Ni conoceré la vagina de Elsa Pataky,
ni seguramente Nueva York, tal vez ni Ourense.
He llegado a una tierra, al final de la tarde,
que es el piso en el que mi madre crecía su enfermedad
y, todas las tardes de domingo, tras pedirnos
que bajásemos a tomarnos un cacaolat con un dónut,
después de habérnoslo pedido infinitas veces,
después de haber viajado a la puerta cerrada con llave infinitas veces,
después de haberse acostado y levantado vestida de su cama infinitas veces,
antes de las infinitas veces en que saldría a la ventana a vigilar la calle,
antes de las infinitas veces en que saldría al balcón para saludar
al perro de los vecinos, que ladraba o la saludaba o el misterio
-porque yo he aprendido el infinito y seguiré aprendiéndolo
viendo a esta mujer enferma realizar los mismos pequeños viajes,
todos los días, a las mismas horas, en un siempre sin salida,
con su vida reducida a media docena de movimientos,
de la mecedora a la cama, de la mecedora al balcón,
de la mecedora a la cama, de la cama hasta el váter,
media docena de movimientos que son exactamente el infinito,
que se aprende de pronto al final de esta tarde sin final,
porque mañana volverá a ser la misma tarde, cuando
decía o dirá: Está visto que hoy no bajaremos, y se desnudaba
y se acostaba, y se levantaba hasta la mecedora,
y se volvía a acostar en su cama, y volverá a acostarse,
seguirá haciéndolo ya muerta, porque se perdió
-o quiso entrar, no lo sé- en el infinito y ya no sabe
-o no querrá, lo ignoro- salir de él o de ella o regresarse.
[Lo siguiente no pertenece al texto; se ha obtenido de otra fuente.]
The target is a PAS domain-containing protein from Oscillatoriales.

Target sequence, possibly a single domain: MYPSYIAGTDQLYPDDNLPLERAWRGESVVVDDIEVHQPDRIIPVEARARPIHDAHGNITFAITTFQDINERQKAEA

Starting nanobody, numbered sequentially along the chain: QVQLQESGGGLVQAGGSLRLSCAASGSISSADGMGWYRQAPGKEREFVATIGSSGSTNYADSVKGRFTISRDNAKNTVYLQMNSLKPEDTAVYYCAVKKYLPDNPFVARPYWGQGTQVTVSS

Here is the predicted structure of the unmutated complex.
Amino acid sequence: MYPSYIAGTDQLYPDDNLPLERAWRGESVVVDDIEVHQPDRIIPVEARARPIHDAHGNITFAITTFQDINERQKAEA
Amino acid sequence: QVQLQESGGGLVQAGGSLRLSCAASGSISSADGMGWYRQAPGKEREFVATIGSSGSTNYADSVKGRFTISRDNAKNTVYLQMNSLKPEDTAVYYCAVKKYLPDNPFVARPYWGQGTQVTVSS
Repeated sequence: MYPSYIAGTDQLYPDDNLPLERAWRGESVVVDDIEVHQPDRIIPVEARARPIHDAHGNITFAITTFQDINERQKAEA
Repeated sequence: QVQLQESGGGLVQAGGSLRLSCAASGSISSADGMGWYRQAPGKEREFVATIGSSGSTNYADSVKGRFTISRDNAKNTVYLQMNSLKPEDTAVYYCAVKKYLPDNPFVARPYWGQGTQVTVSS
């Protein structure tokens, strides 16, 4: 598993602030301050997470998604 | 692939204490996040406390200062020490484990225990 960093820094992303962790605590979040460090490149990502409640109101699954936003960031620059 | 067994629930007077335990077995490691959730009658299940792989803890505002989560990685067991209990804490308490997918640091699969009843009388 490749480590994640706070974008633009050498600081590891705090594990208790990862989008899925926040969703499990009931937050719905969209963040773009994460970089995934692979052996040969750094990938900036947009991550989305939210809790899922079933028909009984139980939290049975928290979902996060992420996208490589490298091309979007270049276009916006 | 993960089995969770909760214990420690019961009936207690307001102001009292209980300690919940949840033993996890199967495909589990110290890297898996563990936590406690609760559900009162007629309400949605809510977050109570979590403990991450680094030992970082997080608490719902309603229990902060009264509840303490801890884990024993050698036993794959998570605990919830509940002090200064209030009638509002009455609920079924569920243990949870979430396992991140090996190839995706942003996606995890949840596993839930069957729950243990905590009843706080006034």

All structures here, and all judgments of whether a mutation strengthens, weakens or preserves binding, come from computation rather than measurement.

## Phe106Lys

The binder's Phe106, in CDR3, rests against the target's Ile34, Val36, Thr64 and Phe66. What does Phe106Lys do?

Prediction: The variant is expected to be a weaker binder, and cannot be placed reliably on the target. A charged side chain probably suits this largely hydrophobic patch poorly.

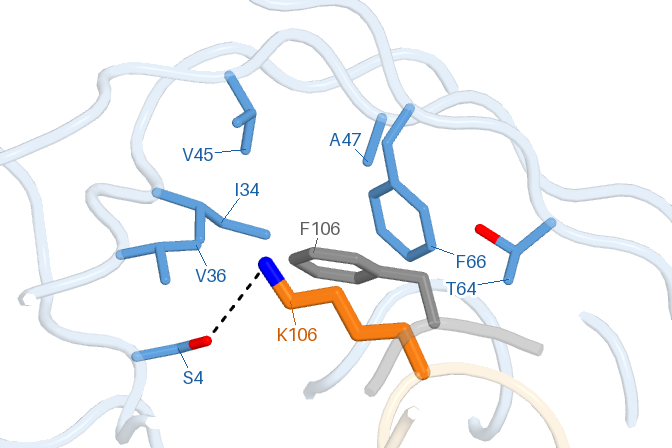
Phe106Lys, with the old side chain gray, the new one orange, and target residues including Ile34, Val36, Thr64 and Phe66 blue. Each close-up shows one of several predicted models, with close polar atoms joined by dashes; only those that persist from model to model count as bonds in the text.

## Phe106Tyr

Con ella estoy ahora: cincuenta y dos años cumplidos
en mi cuerpo nos reúnen. Ahora ya sé –sin dolor- que hay cosas
que no sucederán, lo mismo que sé que quedan por suceder
cosas que no puedo imaginarme, cosas sin rostro ni nombre,
cosas que no debo aguardar ni de las que deberé sentir miedo.
Ésta es la ley del mundo, en un mundo sin legisladores.
Vivimos todo, pero contamos sus fragmentos.